I accidentally took communion once as a kid because I went to church with a friend and I was hungry and I didn’t know I shouldn’t
Was it a Catholic church? Because in Catholic theology, to take communion without belief is a cardinal sin and your soul is damned to hell.
Or something like that. I'm not Catholic. Fuck if I know.
 
Was it a Catholic church? Because in Catholic theology, to take communion without belief is a cardinal sin and your soul is damned to hell.
Or something like that. I'm not Catholic. Fuck if I know.
It was. If hell exists, I’m probably headed there for many reasons, the least of which being taking communion out of hunger 😂💃
 
It was. If hell exists, I’m probably headed there for many reasons, the least of which being taking communion out of hunger 😂💃
My father in law is Catholic. English is his second language so pleasecread the following in a thick spanish accent...He goes to mass late because, "they talk to much, I'm just there for the cookie". I said, you mean the Corpus Cristi? "Ya, whatever, you know what I mean" 😂
 
Considering those weird fucks actually believe the wafer turns into the actual body of Christ, I’m not surprised they leave out the yeast. Who wants yeasty dead dude?
 
Considering those weird fucks actually believe the wafer turns into the actual body of Christ, I’m not surprised they leave out the yeast. Who wants yeasty dead dude?

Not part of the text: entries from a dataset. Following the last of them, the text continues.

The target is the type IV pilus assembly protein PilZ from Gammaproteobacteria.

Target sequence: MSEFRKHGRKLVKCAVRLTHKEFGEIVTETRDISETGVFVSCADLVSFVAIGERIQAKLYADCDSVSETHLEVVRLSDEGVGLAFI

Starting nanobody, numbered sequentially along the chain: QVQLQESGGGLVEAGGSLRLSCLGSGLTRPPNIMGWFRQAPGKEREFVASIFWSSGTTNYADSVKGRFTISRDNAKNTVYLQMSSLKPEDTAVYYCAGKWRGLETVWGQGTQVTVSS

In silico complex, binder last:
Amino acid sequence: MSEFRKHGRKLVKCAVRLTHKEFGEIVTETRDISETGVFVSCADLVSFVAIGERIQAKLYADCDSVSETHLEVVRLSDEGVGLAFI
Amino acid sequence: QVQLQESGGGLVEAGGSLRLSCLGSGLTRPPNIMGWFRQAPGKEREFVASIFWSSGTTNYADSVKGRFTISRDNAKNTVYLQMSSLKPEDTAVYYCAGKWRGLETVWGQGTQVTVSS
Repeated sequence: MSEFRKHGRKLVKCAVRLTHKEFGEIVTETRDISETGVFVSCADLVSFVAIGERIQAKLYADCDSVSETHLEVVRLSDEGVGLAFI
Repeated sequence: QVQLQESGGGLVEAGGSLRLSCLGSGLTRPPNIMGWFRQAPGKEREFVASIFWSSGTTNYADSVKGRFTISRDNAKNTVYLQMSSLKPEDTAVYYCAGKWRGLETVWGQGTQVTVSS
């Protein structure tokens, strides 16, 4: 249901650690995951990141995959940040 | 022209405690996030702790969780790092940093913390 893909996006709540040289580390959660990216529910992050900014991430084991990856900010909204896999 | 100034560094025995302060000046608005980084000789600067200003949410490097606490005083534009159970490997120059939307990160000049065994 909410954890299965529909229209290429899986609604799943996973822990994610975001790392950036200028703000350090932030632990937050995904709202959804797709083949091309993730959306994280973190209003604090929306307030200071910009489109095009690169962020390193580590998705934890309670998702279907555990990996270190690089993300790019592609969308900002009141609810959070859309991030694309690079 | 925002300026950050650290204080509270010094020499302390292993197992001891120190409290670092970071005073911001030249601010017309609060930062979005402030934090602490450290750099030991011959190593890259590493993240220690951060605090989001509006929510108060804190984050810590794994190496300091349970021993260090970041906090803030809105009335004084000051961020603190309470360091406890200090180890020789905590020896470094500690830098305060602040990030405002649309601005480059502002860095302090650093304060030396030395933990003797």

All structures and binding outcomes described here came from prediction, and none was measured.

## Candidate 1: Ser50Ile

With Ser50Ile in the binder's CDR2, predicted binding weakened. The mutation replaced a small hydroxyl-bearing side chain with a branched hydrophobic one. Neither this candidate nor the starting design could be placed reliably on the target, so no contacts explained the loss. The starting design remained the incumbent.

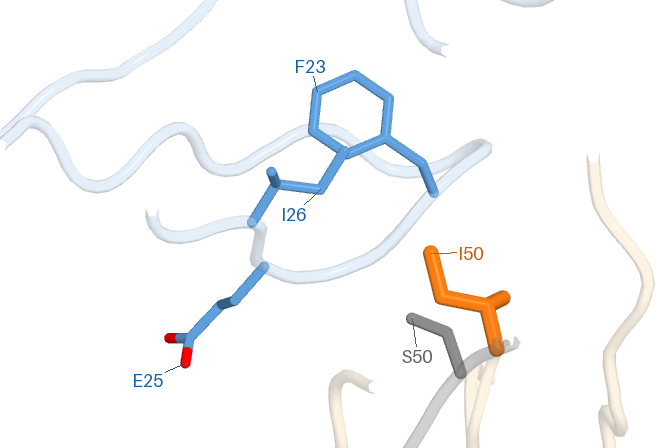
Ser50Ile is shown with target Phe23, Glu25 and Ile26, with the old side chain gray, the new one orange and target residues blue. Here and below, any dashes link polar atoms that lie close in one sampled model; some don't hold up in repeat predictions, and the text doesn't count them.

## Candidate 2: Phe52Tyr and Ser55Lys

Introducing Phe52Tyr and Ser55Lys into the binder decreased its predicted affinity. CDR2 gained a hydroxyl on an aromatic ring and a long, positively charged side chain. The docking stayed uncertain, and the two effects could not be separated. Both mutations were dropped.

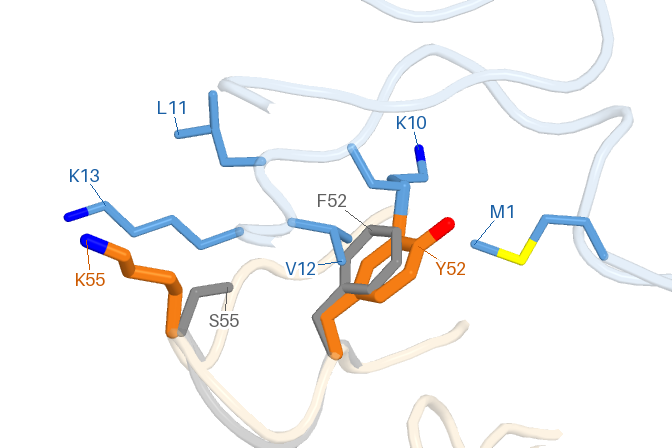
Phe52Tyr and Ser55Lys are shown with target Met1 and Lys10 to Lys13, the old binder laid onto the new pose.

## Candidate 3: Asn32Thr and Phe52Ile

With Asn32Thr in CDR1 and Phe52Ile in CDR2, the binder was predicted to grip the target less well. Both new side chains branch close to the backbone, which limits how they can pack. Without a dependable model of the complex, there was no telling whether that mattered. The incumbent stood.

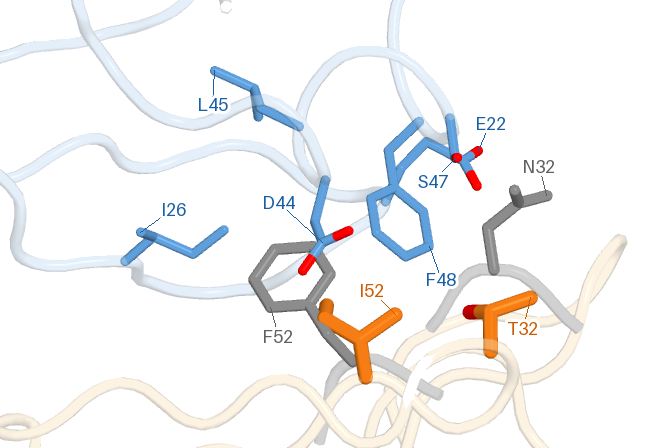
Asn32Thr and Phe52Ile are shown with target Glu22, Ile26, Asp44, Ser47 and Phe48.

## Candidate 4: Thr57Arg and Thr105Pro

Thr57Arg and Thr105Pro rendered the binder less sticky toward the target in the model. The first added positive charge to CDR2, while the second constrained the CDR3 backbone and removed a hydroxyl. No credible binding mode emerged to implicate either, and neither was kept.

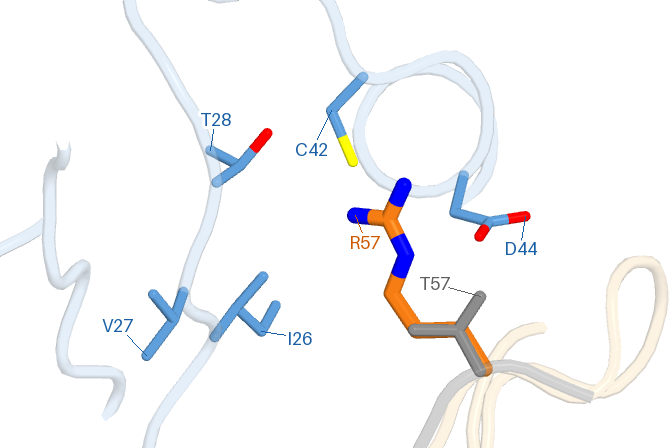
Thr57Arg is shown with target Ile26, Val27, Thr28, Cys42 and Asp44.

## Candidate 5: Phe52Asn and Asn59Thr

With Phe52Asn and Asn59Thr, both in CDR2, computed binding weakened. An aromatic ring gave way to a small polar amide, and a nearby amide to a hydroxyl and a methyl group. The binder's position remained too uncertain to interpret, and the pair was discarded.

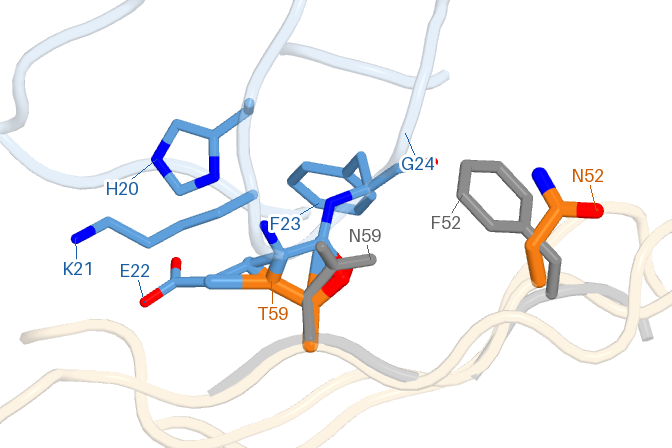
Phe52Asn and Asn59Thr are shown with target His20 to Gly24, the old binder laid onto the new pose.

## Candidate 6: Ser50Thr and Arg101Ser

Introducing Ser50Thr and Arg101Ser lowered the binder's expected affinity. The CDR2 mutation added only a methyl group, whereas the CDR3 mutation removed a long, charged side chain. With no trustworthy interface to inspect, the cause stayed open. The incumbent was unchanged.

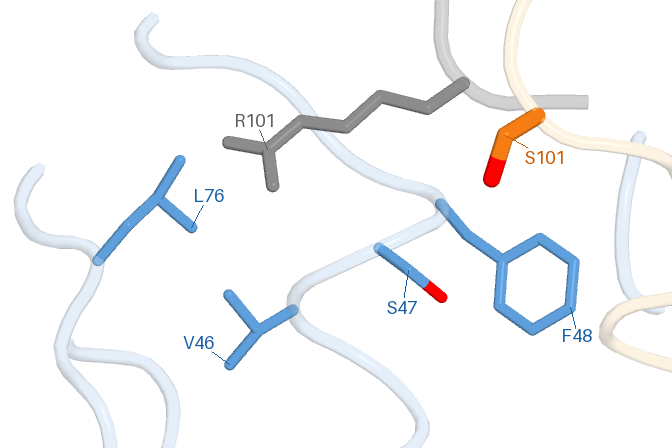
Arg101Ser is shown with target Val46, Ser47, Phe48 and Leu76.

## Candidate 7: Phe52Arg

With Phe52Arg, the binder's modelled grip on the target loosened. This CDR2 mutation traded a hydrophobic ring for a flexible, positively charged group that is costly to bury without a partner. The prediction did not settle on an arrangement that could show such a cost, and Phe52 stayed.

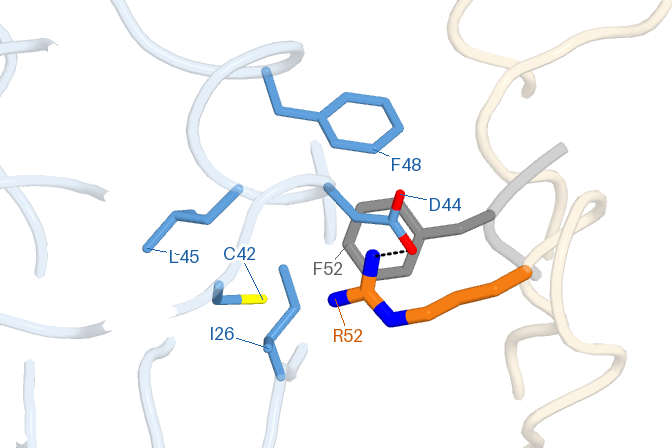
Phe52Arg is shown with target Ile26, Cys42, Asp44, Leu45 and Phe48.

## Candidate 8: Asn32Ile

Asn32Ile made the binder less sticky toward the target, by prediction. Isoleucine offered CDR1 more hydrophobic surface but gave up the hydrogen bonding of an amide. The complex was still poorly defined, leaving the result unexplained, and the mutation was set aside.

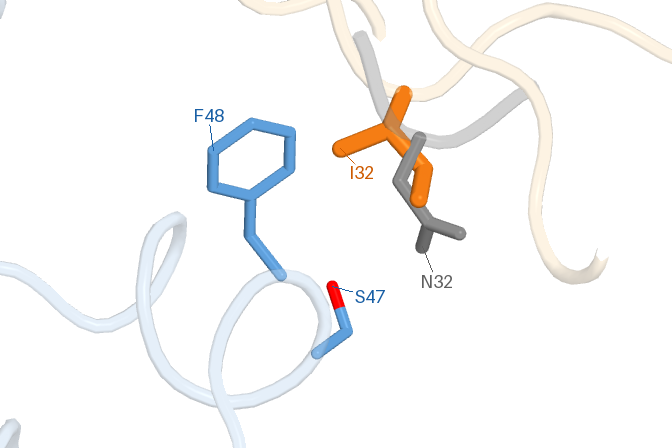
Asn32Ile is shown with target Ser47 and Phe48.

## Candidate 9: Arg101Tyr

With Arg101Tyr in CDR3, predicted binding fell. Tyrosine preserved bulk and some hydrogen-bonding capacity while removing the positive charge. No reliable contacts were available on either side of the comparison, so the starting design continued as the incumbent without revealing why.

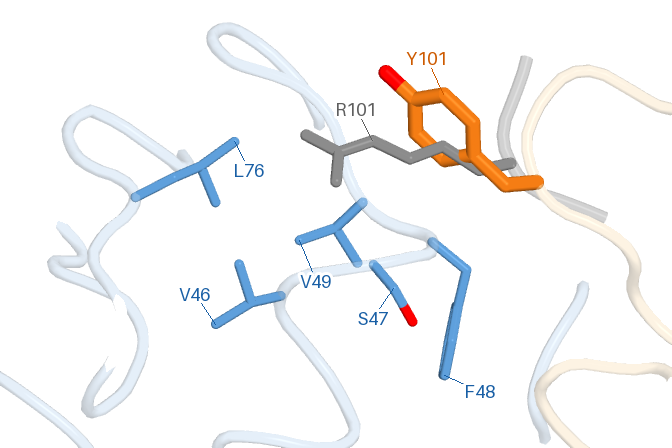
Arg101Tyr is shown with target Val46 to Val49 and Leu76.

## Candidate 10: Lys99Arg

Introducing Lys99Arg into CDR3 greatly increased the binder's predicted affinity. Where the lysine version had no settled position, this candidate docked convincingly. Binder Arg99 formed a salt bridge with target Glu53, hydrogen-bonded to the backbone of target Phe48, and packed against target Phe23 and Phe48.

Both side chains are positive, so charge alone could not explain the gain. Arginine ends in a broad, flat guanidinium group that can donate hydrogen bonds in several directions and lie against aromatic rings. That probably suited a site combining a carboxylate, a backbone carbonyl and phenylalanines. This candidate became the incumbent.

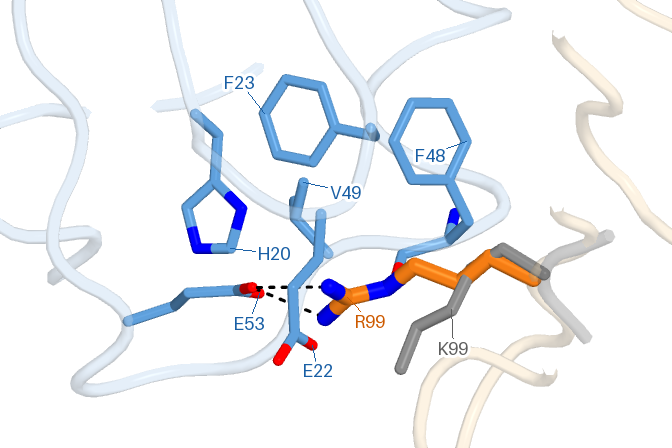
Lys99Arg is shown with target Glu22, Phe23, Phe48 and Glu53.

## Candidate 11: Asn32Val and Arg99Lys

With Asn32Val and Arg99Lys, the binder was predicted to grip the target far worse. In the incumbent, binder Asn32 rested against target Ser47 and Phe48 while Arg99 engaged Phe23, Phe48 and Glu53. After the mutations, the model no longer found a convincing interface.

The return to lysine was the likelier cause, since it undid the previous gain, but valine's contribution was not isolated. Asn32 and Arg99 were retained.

I read an article by a Jewish journalist on the Supreme Court case of the Summum religion who wanted to erect a monument next to the Ten Commandment monument that Charlton Heston had gifted the city. She pointed out that it's only weird if it's not your kind if weird. And then proceeded to share how shoukd her meat fork touch a milk plate, she has to stick it in a house plant for an indeterminate amount if time until it's kosherness returns.

She's right. It's only weird if it's not the weird you're familiar with.